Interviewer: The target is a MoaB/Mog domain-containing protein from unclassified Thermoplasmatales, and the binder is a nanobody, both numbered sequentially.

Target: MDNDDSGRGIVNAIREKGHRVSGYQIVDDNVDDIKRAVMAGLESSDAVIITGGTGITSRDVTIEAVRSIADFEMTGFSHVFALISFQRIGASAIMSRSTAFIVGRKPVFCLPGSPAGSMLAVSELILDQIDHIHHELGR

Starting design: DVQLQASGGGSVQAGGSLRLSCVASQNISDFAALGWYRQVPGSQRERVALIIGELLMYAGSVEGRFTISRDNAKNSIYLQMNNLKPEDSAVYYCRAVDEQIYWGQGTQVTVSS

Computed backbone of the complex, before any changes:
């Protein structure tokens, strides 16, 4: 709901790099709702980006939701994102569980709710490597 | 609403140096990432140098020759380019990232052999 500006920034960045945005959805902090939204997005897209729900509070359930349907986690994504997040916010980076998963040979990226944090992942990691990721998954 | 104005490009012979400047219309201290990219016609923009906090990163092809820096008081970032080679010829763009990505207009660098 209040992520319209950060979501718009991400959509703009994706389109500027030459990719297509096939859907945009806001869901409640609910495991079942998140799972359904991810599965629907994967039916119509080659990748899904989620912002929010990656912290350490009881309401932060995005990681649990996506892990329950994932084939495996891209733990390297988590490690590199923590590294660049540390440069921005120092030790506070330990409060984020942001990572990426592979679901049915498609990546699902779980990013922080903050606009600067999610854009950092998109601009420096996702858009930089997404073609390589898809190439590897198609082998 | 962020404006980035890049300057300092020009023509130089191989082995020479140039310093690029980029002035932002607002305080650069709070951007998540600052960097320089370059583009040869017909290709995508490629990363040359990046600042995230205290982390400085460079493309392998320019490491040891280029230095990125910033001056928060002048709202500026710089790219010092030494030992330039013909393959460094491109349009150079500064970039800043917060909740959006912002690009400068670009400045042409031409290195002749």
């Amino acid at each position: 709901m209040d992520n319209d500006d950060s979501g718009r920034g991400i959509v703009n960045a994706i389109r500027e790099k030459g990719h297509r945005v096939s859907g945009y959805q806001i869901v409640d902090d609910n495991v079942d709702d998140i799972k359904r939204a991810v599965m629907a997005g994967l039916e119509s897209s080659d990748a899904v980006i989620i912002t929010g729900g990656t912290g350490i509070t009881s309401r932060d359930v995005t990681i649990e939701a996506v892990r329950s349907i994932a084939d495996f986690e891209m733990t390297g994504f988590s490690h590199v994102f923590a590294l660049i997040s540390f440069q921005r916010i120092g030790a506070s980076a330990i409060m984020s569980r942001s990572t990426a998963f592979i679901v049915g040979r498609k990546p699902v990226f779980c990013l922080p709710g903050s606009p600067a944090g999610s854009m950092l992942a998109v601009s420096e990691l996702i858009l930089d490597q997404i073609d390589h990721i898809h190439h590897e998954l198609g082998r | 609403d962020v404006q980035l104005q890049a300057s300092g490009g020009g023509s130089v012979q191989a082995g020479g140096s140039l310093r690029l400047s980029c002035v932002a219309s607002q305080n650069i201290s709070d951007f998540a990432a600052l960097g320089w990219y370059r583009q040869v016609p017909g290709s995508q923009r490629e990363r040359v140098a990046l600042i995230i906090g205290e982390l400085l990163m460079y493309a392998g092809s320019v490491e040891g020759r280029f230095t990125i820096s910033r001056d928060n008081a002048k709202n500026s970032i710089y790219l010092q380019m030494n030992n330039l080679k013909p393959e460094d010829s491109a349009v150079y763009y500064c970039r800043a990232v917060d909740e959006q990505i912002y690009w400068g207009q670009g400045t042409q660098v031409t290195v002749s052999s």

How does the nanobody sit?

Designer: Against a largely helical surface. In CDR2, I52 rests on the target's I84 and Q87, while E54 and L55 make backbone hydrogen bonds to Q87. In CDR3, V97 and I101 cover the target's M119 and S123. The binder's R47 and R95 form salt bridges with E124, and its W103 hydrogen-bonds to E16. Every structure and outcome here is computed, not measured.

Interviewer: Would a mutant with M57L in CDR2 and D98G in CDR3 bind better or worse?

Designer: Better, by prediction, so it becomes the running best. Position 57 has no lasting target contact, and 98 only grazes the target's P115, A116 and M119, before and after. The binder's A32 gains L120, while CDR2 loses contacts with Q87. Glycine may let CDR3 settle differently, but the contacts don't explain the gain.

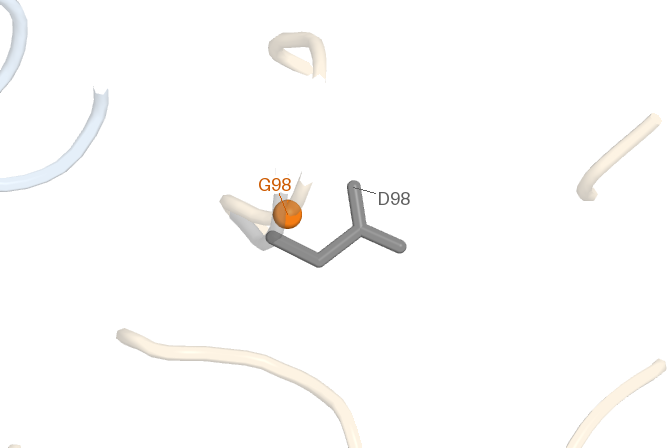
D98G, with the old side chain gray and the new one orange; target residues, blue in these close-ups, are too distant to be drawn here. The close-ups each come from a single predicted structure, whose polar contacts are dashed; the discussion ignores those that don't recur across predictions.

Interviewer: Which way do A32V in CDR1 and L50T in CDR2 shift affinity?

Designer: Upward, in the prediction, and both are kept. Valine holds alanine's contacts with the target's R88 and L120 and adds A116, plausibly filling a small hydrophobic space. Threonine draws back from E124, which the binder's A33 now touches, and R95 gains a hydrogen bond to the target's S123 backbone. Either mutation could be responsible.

·····

Task goal >> Would you copy, word for word, only the lines above from the one containing "Designer: Better, by" through the one containing "D98G, with the", both included, and please leave out the pictures?

Answer space >>
Designer: Better, by prediction, so it becomes the running best. Position 57 has no lasting target contact, and 98 only grazes the target's P115, A116 and M119, before and after. The binder's A32 gains L120, while CDR2 loses contacts with Q87. Glycine may let CDR3 settle differently, but the contacts don't explain the gain.

D98G, with the old side chain gray and the new one orange; target residues, blue in these close-ups, are too distant to be drawn here. The close-ups each come from a single predicted structure, whose polar contacts are dashed; the discussion ignores those that don't recur across predictions.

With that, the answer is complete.